According to the report, refugee flows from Tibet have been curtailed amid tightened militarised border controls and restrictions on traditional escape routes through Nepal.
“Surveillance technologies, including DNA collection, facial recognition, AI-enabled monitoring, and border surveillance, have turned Tibet and Tibetan communities in the region into some of the most closely monitored populations in the world. Dissent, including in private digital spaces, has been criminalised under an expanding legal and security framework,” it stated.

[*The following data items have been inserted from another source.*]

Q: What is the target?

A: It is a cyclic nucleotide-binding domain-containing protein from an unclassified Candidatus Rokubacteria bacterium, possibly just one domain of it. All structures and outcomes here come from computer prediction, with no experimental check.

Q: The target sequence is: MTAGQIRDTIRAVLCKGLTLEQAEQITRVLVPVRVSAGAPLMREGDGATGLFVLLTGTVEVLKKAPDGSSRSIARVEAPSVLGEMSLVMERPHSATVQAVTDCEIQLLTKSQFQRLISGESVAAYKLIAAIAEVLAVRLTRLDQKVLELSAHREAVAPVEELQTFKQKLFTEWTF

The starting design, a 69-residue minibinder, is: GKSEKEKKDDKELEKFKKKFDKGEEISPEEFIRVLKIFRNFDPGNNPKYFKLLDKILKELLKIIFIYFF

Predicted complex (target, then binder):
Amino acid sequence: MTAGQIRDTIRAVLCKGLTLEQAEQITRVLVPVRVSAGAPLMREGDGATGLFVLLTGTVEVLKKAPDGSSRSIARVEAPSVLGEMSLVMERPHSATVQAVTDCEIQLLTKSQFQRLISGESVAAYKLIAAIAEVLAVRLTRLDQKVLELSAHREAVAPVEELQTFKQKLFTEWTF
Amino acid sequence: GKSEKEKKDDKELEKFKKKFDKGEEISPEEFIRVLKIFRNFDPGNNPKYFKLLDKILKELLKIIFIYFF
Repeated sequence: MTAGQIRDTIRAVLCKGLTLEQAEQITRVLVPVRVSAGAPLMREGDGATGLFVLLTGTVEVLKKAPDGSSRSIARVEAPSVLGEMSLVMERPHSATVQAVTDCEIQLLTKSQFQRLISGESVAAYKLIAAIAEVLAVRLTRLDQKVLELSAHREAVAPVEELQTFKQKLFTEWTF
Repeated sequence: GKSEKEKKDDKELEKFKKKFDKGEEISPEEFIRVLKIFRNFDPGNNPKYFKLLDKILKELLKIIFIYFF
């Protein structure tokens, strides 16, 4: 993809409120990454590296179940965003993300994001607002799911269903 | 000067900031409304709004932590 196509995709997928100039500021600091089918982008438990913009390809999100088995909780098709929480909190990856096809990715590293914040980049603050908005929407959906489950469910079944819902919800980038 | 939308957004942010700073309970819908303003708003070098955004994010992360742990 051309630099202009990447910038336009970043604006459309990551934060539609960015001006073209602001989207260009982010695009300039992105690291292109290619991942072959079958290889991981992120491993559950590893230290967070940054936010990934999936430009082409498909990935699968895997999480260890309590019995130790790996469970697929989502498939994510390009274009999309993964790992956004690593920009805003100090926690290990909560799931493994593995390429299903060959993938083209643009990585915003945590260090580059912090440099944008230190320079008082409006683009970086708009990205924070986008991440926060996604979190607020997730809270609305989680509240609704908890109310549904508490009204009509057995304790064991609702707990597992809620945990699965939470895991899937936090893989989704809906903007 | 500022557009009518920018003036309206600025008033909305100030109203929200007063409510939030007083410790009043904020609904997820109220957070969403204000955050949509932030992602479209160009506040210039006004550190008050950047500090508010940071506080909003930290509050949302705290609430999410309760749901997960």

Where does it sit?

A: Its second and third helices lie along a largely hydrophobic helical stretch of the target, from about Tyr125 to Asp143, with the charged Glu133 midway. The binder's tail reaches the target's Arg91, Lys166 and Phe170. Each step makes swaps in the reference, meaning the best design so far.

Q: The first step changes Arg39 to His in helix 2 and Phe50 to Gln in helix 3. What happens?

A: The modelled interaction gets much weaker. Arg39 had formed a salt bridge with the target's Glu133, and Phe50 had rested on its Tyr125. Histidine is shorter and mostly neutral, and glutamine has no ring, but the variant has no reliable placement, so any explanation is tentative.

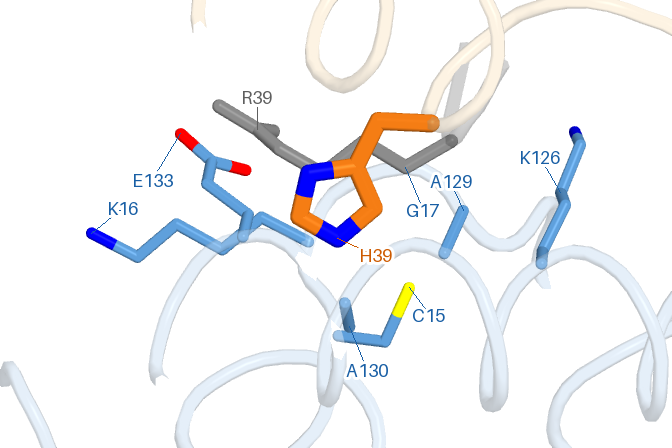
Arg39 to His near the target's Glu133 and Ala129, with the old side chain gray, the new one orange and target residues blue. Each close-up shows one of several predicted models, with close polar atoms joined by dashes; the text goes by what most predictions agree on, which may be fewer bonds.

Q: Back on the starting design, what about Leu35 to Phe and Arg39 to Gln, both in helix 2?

The report noted that Xi’s Sinicisation campaign that mandates religious groups align their doctrines, customs and morality with Chinese culture extends beyond Tibet, but its impact in the region is particularly severe. It stated that Chinese education policies have led to the separation of many Tibetan children from families, placing them in boarding schools and preschools, while Mandarin replaced the Tibetan language of instruction.
“Religious practice has been curtailed: monasteries have faced raids and surveillance, images of the Dalai Lama are banned, and monks have been subjected to detention and political indoctrination. These measures are not incidental. They reflect Xi’s conviction that cultural distinctiveness is a threat to national unity,” it mentioned.
Highlighting the broader implications, the report said that since 2012–2013, Xi has transformed Tibet into a “crucible of authoritarian control”. It argued that the Chinese President’s policies of “surveillance, assimilation, securitisation, and legal warfare” are not merely domestic measures but part of strategic moves to consolidate control over China’s frontier regions and portray its “authoritarian model globally”.
“Tibet is therefore not only a human rights tragedy, but also a geopolitical warning: Xi’s Tibet is the future he envisions for contested spaces worldwide,” the report stated.(Agency)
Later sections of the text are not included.